孤独な人は「内なる声」と会話するため脳に特徴があることが判明
孤独であるかどうかは人の幸福を大きく左右するといわれていますが、孤独であるか否かは脳の特徴からも判別可能なことが新たな研究で示されました。
The default network of the human brain is associated with perceived social isolation | Nature Communications
https://www.nature.com/articles/s41467-020-20039-w
Lonely people have a unique brain signature, perhaps due to so much imagined social contact
https://www.psychnewsdaily.com/lonely-people-have-a-unique-brain-signature-perhaps-due-to-so-much-imagined-social-contact/
カナダにあるマギル大学の研究者たちは、イギリスのオープンデータベースであるUKBiobankの情報を利用し、3万8701人の脳スキャン画像を調査しました。
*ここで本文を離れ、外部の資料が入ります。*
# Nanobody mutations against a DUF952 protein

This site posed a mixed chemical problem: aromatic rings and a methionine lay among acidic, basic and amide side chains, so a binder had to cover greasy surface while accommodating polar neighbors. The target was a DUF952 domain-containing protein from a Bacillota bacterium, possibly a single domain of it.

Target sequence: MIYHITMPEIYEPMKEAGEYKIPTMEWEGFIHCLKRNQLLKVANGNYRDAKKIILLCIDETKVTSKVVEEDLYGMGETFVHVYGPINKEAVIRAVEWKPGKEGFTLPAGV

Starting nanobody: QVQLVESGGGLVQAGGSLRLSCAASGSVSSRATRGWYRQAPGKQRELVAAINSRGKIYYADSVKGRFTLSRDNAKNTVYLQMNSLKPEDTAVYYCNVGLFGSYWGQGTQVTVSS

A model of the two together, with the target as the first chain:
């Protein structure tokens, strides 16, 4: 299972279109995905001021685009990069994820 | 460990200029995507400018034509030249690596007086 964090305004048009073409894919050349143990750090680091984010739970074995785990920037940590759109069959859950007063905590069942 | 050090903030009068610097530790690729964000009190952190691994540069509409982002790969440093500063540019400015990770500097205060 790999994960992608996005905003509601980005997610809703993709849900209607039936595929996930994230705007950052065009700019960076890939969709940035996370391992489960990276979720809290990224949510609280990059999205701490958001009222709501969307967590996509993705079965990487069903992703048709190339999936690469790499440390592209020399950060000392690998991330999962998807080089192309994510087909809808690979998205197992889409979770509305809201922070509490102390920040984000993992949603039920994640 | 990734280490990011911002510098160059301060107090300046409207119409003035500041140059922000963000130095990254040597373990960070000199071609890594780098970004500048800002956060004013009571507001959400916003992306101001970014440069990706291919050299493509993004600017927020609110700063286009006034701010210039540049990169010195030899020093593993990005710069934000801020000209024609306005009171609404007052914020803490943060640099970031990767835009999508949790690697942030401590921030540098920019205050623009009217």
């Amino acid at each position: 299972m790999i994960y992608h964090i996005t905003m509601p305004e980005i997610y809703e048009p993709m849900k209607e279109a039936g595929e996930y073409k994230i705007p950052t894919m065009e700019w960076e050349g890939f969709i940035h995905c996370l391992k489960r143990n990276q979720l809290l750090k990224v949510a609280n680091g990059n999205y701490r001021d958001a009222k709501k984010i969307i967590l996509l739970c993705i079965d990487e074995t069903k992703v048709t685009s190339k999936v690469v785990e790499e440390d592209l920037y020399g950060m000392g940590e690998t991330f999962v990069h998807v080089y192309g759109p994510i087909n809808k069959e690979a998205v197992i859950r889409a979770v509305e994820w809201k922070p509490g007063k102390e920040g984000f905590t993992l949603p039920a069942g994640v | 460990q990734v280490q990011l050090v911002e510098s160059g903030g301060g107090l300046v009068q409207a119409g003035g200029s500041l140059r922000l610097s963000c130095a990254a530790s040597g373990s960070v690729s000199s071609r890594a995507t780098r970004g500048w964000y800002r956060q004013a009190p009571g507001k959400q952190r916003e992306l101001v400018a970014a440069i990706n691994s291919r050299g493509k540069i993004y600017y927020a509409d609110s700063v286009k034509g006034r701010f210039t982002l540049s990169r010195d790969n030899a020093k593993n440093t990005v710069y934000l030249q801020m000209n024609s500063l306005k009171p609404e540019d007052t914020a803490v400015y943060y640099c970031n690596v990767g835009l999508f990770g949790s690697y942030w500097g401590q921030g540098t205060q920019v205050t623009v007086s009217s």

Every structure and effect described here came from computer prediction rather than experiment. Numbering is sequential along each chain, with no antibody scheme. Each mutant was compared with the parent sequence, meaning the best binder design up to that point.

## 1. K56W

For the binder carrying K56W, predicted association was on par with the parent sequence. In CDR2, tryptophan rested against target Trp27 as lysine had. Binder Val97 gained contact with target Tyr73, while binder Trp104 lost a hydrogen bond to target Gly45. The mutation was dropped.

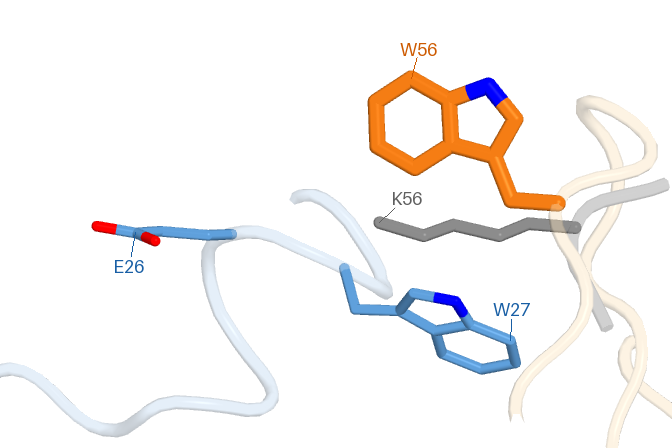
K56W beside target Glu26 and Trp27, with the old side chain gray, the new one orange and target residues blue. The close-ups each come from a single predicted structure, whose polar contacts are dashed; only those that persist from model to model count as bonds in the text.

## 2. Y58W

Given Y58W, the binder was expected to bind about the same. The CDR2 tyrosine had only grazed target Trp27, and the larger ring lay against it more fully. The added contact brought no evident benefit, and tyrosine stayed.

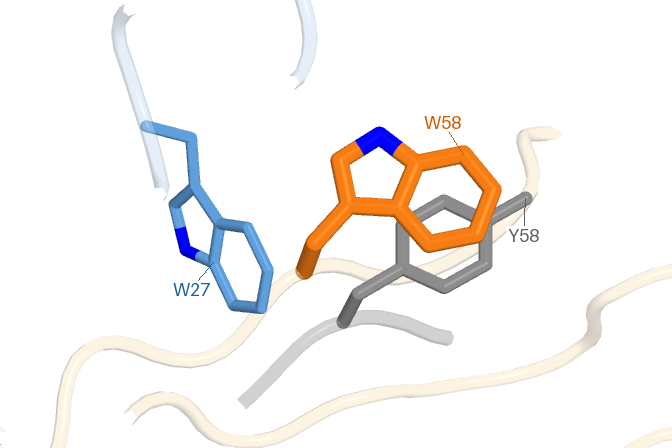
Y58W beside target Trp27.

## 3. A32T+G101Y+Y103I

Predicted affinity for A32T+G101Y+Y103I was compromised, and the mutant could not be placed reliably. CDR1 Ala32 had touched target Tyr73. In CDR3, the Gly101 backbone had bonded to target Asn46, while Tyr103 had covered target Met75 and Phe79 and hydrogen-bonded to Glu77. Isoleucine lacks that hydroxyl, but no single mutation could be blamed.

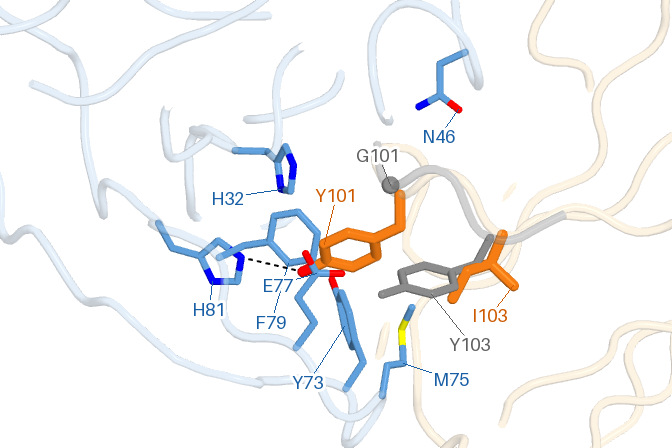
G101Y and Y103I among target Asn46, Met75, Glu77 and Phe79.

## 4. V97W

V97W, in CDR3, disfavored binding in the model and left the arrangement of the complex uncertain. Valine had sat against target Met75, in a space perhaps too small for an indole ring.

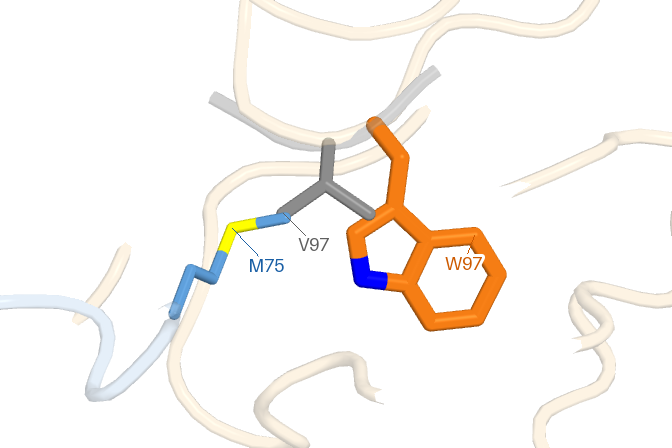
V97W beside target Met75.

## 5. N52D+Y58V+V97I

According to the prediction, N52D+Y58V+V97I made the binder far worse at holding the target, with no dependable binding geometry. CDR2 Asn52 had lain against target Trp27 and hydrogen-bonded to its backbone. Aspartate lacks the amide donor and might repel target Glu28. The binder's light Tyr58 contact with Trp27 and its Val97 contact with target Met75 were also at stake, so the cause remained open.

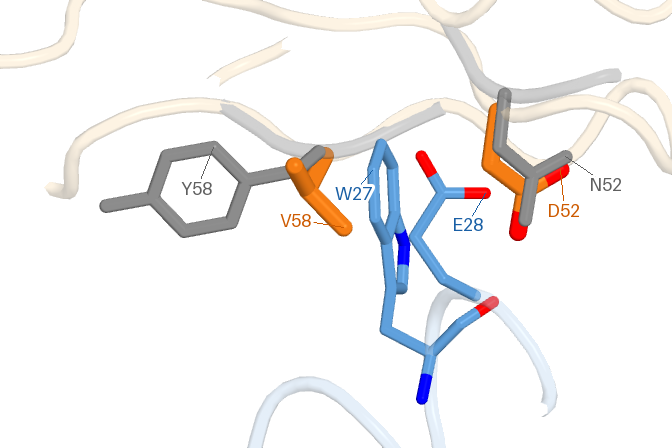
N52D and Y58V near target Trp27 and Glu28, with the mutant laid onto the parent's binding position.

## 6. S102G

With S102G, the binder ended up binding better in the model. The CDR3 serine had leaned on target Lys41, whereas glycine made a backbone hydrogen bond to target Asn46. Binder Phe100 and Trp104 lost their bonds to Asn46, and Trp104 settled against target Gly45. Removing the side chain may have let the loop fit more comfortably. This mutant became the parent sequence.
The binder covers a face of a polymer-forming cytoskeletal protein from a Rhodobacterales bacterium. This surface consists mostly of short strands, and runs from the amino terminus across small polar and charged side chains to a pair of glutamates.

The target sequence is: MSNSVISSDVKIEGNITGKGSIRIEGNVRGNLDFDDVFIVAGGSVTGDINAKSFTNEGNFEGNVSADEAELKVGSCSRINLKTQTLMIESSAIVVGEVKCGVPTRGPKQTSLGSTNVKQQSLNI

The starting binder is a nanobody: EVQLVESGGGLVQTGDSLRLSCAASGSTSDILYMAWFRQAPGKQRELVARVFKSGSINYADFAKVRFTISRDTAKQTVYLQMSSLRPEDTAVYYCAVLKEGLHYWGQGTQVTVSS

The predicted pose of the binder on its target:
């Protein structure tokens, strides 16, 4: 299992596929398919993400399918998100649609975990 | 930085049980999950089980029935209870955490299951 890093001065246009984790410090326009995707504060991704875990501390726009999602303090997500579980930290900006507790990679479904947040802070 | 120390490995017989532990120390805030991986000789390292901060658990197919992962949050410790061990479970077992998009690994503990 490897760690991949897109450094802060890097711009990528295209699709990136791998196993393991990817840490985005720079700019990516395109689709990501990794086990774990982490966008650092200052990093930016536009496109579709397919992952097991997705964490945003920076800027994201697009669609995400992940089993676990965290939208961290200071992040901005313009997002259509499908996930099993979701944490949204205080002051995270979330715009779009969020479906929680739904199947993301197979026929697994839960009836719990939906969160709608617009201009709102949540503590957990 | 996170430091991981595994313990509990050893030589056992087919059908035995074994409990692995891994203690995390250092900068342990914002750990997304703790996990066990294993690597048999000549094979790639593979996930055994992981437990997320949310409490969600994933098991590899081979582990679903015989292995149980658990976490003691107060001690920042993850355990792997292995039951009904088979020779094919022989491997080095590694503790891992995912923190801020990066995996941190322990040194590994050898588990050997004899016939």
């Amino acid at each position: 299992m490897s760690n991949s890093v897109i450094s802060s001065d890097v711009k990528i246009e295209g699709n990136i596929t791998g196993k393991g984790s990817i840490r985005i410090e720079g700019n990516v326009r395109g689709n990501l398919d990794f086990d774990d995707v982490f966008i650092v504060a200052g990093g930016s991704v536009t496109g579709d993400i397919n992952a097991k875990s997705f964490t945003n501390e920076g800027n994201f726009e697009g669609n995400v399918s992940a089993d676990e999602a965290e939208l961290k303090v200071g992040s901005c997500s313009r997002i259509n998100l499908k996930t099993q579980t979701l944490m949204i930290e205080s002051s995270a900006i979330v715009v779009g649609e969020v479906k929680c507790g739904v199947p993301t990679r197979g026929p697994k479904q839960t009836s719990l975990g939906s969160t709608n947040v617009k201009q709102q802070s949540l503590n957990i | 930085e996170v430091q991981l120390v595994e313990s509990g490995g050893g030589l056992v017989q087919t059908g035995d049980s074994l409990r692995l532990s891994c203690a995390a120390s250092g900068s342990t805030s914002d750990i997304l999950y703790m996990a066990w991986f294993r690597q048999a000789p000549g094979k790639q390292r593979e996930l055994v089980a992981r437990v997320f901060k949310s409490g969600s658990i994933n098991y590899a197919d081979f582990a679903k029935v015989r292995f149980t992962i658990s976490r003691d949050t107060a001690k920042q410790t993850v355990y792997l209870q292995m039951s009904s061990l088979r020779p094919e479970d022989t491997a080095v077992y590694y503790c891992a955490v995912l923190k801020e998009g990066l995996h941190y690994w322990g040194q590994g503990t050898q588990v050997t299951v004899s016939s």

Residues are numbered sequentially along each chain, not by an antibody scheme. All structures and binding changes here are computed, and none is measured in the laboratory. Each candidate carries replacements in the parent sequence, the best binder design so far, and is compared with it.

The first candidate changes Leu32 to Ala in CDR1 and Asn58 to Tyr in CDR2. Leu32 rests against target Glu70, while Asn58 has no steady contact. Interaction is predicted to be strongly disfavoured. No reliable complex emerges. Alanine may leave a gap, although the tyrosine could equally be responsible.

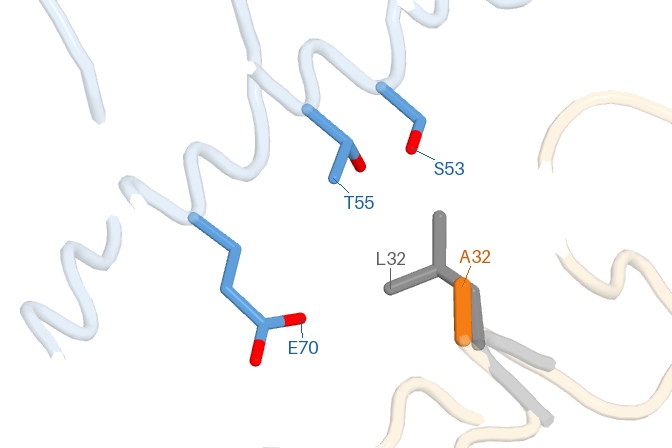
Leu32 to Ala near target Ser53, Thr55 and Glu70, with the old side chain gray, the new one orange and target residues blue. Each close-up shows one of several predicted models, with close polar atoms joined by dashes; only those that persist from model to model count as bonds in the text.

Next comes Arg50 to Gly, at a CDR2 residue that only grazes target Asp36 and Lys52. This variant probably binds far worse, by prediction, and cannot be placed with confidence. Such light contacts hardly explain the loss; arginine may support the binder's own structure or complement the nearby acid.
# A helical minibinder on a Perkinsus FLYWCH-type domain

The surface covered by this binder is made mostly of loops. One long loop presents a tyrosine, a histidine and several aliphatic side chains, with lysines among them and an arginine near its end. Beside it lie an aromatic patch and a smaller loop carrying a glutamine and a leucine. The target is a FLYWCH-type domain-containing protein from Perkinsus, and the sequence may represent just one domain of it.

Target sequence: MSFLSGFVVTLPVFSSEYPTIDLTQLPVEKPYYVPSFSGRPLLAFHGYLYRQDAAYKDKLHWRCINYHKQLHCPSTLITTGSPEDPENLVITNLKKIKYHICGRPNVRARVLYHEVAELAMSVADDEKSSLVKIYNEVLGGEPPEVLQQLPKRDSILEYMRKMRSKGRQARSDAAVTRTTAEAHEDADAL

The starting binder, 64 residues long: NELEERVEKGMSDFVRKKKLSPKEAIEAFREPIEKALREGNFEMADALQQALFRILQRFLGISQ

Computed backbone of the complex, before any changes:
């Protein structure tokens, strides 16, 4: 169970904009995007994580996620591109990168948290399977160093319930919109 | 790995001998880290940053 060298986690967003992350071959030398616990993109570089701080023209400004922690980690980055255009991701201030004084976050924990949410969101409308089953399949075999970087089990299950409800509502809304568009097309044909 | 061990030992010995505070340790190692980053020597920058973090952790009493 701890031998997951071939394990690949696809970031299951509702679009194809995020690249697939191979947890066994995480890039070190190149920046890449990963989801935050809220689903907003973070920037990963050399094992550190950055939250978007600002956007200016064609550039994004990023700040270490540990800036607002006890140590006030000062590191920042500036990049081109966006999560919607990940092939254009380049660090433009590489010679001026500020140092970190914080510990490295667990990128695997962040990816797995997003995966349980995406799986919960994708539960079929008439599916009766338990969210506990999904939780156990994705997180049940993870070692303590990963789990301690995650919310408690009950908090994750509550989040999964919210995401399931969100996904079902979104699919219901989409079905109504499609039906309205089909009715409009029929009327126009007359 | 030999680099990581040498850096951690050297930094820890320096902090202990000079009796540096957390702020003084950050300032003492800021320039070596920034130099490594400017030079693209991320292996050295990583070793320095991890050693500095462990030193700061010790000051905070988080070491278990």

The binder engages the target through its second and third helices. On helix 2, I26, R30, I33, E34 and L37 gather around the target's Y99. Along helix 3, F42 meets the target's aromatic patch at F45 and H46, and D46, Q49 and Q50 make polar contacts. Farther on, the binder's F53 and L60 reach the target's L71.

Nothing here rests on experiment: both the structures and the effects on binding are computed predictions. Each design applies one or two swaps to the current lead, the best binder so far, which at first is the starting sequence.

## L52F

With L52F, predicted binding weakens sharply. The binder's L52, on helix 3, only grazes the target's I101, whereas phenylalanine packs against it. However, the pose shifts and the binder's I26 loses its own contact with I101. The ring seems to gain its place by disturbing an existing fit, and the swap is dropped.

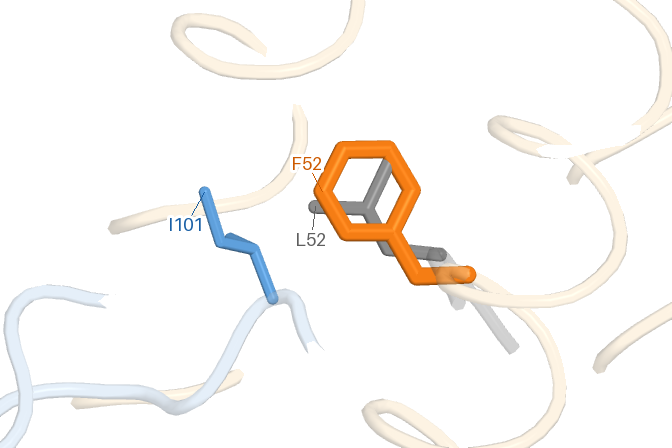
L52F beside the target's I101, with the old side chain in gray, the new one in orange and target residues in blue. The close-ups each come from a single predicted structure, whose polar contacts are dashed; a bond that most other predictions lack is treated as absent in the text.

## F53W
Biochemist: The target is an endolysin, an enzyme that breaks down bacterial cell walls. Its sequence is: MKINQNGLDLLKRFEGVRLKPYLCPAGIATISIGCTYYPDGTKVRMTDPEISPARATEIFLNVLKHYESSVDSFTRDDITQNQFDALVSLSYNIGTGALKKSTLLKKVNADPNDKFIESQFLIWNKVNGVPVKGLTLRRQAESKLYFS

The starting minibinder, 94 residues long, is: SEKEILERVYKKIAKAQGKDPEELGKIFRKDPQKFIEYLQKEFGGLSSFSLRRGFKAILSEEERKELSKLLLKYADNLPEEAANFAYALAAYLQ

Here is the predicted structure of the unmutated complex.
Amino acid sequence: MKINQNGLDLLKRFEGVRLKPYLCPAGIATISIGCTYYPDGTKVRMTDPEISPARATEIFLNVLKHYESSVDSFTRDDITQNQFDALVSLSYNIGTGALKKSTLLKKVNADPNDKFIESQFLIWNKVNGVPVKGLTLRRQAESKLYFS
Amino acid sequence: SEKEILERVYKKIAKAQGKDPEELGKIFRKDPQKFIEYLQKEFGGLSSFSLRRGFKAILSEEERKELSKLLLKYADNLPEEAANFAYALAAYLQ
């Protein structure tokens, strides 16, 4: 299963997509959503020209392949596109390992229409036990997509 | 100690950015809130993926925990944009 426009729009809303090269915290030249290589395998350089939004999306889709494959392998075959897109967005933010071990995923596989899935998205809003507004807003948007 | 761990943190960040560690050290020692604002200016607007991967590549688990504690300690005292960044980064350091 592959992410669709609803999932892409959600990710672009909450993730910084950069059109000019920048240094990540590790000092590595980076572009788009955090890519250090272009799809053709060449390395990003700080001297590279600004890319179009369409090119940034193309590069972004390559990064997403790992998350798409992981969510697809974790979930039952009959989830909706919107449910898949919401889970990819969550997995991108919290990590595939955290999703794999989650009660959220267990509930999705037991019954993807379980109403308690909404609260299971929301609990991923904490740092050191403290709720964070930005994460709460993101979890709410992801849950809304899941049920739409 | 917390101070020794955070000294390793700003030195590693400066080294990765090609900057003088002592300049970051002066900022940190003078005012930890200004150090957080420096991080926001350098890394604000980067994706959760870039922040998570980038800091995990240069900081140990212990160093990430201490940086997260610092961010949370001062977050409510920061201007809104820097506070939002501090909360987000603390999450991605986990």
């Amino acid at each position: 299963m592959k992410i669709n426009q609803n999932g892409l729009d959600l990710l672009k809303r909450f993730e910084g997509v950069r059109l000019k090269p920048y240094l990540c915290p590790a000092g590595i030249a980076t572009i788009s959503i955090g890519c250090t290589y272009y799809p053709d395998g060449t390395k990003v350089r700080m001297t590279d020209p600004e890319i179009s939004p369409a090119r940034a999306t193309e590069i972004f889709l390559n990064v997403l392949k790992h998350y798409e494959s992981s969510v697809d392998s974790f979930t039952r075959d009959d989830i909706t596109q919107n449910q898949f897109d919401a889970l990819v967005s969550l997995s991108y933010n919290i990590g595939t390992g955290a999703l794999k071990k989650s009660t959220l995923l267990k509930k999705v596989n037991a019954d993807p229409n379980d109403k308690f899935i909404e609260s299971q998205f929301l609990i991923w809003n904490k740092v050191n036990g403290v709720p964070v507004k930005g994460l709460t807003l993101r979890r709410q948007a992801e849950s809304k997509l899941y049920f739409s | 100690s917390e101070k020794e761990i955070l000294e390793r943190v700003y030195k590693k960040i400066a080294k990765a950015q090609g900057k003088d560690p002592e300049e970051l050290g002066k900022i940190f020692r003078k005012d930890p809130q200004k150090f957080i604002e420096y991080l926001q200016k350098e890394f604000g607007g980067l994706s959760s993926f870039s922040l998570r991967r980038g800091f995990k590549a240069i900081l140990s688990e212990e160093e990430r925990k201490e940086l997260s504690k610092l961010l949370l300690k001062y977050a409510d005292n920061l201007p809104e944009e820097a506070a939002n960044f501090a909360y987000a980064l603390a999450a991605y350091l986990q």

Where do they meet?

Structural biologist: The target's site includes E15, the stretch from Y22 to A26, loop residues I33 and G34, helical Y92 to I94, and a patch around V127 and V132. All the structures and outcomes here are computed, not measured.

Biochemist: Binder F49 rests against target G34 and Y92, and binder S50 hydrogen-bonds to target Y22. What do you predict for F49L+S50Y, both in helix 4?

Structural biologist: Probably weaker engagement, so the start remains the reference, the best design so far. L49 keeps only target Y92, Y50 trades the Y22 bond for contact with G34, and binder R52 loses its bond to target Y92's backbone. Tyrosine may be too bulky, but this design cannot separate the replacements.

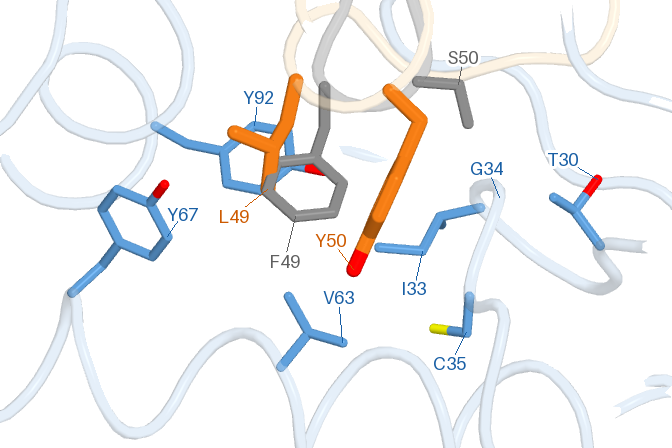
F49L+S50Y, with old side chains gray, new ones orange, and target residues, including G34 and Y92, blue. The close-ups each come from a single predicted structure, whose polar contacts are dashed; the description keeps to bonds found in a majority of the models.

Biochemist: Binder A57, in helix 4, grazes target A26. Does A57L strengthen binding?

被験者の内訳は、47.5%が男性、52.5%が女性で、年齢は40~69歳とのこと。被験者は自分が孤独かどうかについてのアンケートに回答しており、孤独を感じると答えた人は全体の13%。うち39%が男性、61%が女性でした。
アンケート結果と脳スキャン画像の関係を研究チームが分析したところ、自分は孤独であると答えた人は、「デフォルトモードネットワーク」と呼ばれる脳領域のいくつかが、孤独ではないと答えた人に比べて大きいことが判明しました。デフォルトモードネットワークは自己認識や記憶に関係する部位といわれており、人が内省したり何かを想像したりする時に活性化するといわれています。
これまでの研究から孤独を感じる人は社会的経験の欠如を補うために頭の中で考えることにより集中しやすいことがわかっています。これらの人の思考パターンには、平均以上の「回想」と「想像上の社会的交流」が含まれるため、自己について考えることが増加することでデフォルトモードネットワークの領域に影響があった可能性が考えられるとのこと。
「望む社会的経験が欠如することにより、社会的な空虚を満たすべく、孤独な人は内なる認識に偏る傾向があるのかもしれません」と研究者は述べています。
2007年には孤独な人は動物やガジェットといった人間以外のものを人間のように扱うことや、架空の会話が多いことが示されており、これは今回の研究結果とも一致します。
新型コロナウイルス感染症(COVID-19)の流行で外出が制限されるようになり、孤独を感じる高齢者の数は2倍になったといわれています。孤独であることは健康上のリスクとなり、肥満よりもはるかに有害とも指摘されることもあります。今回の研究は、孤独が脳でどのように機能するのかを理解し、孤独という疾患の予防や治療につながるものとみられています。